2012 Annual Report
1.1. To generate GaHV-2 recombinants containing genes encoding immunomodulators to elicit Th1 immunity.
1.2. To develop and test vaccines that mediate cell free egress.
2. Discover novel infectious laryngotracheitis virus (ILTV) vaccine platforms that are safe, efficacious, and cost effective by determining genetic and biological determinants of gallid herpesvirus type 1 (GaHV-1) virulence and by identifying mechanisms of GaHV-1 protective immunity.
2.1. To identify predictors of virulence through sequencing of ILTV genomes of attenuated and virulent isolates from the United States.
2.2. To develop and test vaccines containing deletions in genes involved in ILTV virulence but also containing host gene additions to mediated Th1 immunity.
2. To develop and test vaccines that mediate cell-free egress. Cell free GaHV-2 vaccines will be generated by tranfering the packaging sites from the genome of a cell free avian herpesviruses into the genome of vaccine strain of GaHV-2. This hybrid genome will be encapsulated into cell free virions using either a helper virus or a packaging cell line. Chimera virions will be lyophilized and used in animal challenging experiments.
3. To identify predictors of virulence through sequencing of GaHV-1 genomes of attenuated and virulent isolates from the United States. The nucleotide sequenced of both attenuated and virulent strains of GaHV-1 will be determined using second and third generation sequencing technologies. Comparative genomic will be used to determine the polymorphorisms that occur in the attenuated genomes.
4. To develop and test vaccines containing deletions in genes involved in ILTV virulence but also containing host gene additions to mediated Th1 immunity.

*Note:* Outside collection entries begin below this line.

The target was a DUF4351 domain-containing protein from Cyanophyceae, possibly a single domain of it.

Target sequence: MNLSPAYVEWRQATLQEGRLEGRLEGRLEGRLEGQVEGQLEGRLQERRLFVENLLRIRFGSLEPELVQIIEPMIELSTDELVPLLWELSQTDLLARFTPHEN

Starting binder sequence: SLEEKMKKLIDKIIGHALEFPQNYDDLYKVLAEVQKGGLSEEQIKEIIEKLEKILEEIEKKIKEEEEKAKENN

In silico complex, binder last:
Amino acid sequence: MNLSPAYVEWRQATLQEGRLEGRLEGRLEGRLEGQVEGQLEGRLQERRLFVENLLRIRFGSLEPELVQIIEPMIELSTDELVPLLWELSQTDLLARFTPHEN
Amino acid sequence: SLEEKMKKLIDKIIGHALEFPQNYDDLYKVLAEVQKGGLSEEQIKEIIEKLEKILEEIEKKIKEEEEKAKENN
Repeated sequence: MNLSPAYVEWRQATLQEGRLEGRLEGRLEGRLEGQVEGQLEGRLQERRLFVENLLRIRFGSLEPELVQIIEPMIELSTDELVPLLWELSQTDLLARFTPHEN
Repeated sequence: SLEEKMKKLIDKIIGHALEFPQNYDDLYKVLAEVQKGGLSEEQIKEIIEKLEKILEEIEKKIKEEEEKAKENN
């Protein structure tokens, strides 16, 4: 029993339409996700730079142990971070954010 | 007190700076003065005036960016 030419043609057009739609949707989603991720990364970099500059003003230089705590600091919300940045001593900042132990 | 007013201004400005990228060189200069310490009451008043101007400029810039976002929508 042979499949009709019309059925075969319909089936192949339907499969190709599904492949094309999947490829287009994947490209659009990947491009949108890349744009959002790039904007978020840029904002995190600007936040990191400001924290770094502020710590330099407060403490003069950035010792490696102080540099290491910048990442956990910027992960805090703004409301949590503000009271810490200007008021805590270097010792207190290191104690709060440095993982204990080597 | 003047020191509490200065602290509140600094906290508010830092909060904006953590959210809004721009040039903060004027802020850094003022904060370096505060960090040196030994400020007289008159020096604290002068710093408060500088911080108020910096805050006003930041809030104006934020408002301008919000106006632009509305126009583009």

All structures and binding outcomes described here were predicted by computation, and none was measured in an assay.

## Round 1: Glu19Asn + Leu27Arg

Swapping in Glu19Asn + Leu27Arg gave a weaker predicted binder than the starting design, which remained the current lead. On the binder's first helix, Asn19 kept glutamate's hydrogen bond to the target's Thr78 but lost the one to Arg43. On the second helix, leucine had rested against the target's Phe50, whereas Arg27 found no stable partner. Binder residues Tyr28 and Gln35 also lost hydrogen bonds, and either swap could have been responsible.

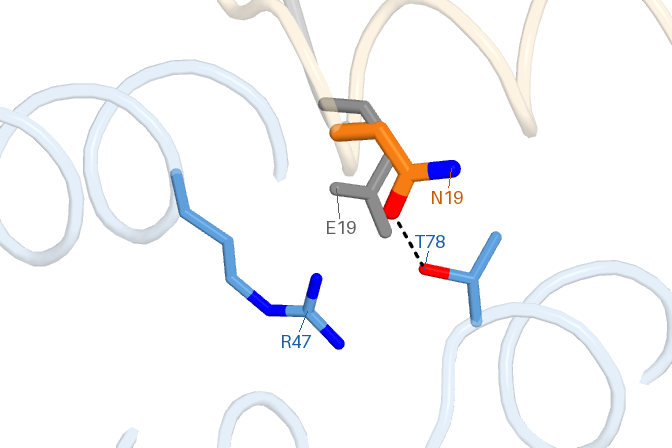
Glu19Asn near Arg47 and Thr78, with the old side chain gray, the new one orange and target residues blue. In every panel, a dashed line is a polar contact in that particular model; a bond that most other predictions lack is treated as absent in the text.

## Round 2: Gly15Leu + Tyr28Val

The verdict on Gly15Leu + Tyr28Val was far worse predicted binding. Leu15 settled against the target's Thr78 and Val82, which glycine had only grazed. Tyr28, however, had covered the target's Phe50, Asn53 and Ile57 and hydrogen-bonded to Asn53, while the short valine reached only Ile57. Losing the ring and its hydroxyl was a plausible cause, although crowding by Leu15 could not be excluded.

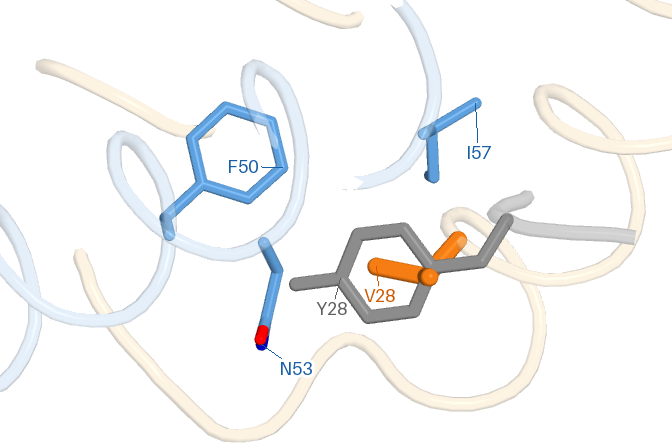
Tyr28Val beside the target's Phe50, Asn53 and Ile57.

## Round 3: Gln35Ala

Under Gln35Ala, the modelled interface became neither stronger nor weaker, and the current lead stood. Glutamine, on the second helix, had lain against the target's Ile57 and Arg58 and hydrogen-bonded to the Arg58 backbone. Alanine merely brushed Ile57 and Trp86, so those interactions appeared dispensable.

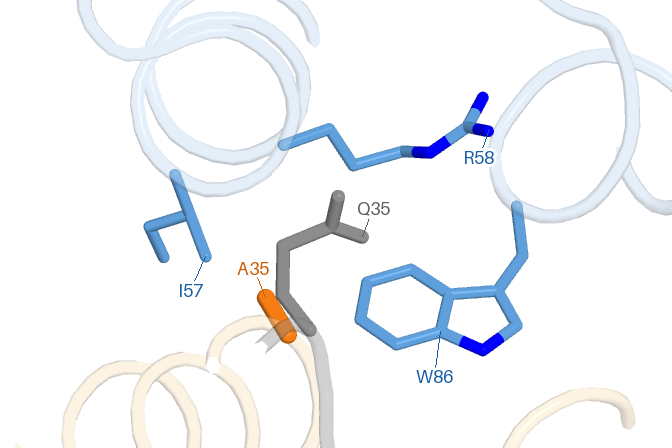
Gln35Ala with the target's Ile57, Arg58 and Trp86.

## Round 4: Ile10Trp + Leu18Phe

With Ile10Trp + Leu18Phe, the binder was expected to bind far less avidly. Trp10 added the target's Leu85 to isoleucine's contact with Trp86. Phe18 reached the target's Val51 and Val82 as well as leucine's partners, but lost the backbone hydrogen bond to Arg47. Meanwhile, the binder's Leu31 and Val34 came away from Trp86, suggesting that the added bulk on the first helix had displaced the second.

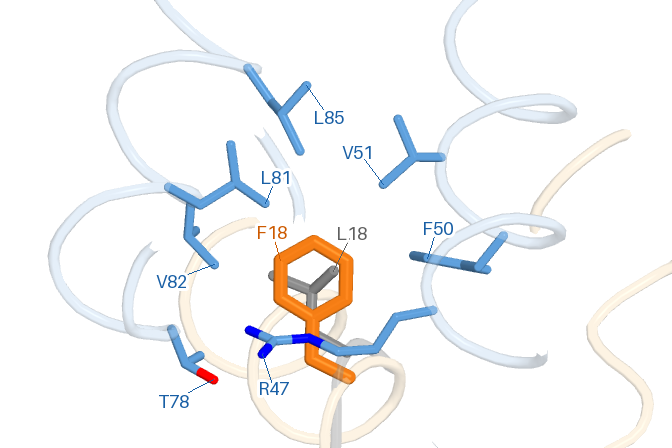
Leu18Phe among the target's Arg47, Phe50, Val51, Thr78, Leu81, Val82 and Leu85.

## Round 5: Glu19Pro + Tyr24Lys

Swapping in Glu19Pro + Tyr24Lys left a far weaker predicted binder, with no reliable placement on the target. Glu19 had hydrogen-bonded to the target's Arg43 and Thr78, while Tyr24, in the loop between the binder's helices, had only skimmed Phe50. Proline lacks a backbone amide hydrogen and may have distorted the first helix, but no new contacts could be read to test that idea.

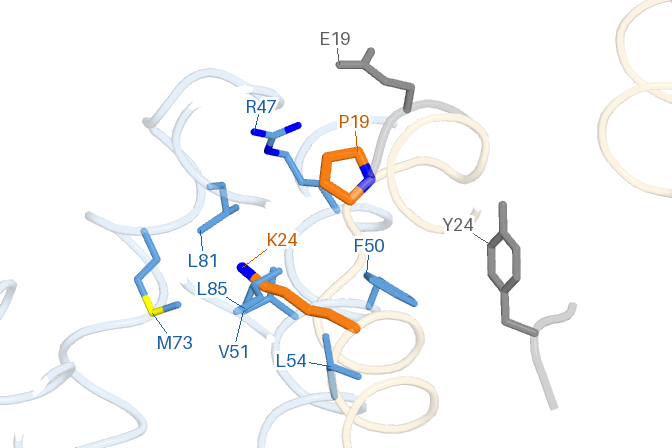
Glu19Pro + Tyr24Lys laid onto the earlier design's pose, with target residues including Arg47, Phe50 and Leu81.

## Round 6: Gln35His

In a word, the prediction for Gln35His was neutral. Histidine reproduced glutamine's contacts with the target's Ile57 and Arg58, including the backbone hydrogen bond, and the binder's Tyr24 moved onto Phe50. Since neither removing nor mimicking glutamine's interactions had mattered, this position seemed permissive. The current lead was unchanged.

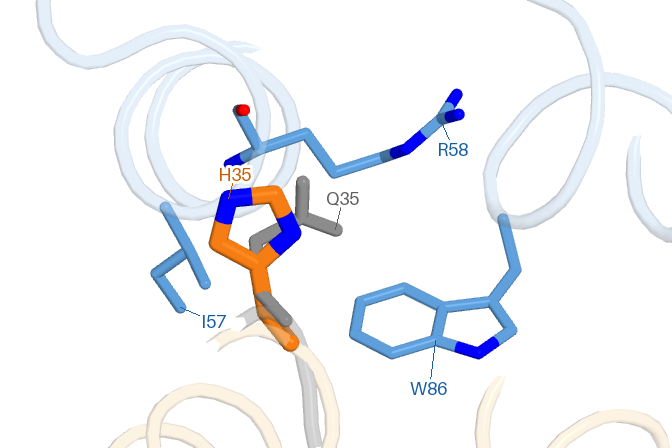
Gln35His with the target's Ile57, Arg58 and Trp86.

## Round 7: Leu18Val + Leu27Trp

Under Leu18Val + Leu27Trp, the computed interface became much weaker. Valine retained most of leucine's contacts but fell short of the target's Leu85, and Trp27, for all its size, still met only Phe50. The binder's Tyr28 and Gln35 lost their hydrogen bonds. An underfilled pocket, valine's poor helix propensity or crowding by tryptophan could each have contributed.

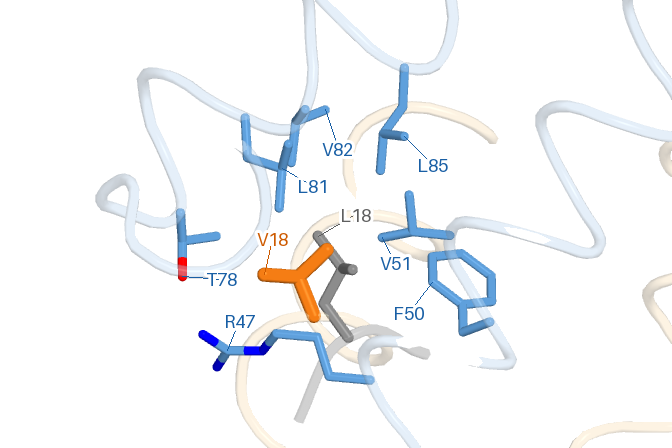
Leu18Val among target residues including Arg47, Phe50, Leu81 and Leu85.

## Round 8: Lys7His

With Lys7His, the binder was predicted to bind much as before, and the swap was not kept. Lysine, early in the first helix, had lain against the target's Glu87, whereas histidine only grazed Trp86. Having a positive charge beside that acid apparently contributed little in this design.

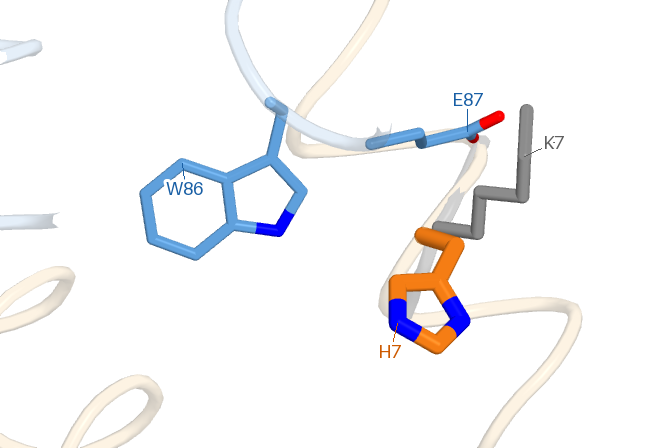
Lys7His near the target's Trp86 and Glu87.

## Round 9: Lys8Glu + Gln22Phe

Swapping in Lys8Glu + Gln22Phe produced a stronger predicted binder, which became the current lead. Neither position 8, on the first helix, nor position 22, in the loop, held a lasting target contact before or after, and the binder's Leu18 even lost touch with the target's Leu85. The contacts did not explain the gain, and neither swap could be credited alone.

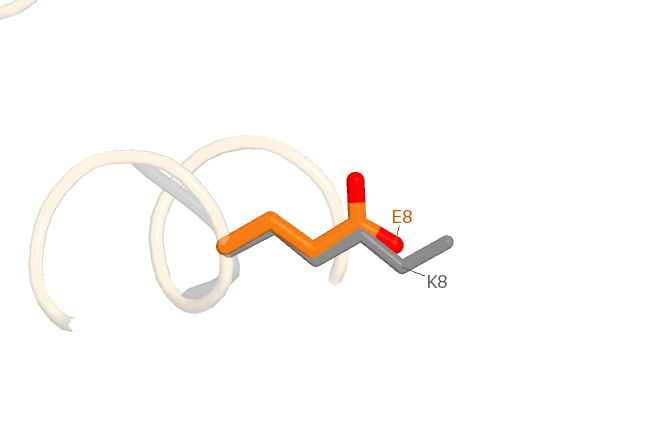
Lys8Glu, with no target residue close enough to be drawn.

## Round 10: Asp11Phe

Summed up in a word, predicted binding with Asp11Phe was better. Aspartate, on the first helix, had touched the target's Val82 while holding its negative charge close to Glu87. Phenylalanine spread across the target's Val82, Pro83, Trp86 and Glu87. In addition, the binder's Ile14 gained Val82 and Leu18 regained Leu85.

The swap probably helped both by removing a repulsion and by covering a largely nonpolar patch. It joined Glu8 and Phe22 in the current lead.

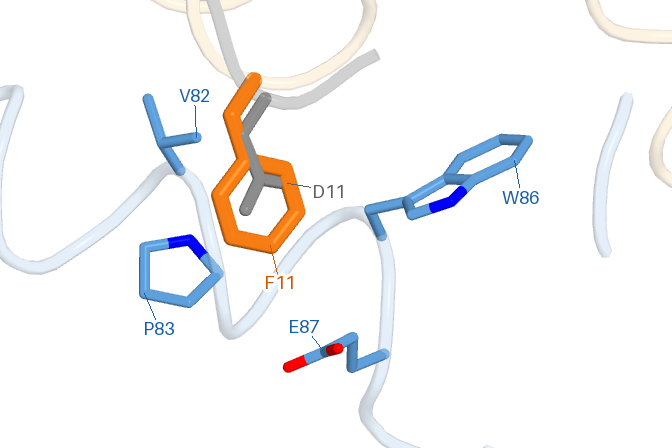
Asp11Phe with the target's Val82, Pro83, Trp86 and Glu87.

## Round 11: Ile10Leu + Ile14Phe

Comparative genomic will be implemented to identify genes associated with virulence. These genes will be deleted and replaced with genes encoding cytokines and/or RNAi constructs in order to elicit Th1 type immunity. Candidate vaccines will be tested in animal challenging experiments with virulent field isolates.
Another project under the Marek’s program involved the generation of a Marek’s disease virus amplicon containing an origin of replication, a packaging site and a marker gene (green fluorescent protein). In as series of transfection/infection experiments we have shown that it is possible to insert concatemers of the amplicon within the nucleocapsids of the Marek’s disease virions and passage these onto nascent cells. The genomic ILTV program for 2012 involved comparative analysis of virulent and vaccine strains of gallid herpesvirus type 1. In the autumn of 2011, the nucleotide sequences of six vaccine strains [derivative of chicken embryo origin (CEO) and tissue culture origin (TCO)] was determined using hybrid next generation sequencing technology. Throughout 2011 comparative sequence analysis between the vaccine strains and virulent strains indicated surprising conservation at the amino acid lengths of the majority of open reading frames. However, numerous single nucleotide polymorphisms were identified and it is suspected that virulent isolates were the result of reversion of the vaccines to generate virulent progeny. Furthermore we have identified a gene within the TCO genome that contains a premature stop codon which results in a truncation protein for the ORF-C gene. The results were presented at the 9th International Marek’s Disease Symposium in Berlin, Germany. A research article detailing this research has been submitted to the journal Virology. In the first quarter of 2012 we have determined the nucleotide sequences of two strains of ILTV that were isolated from “backyard” flocks. These flocks have never been exposed to ILTV vaccine strains so it is hoped that they will represent true virulent isolates and not vaccinal revertants.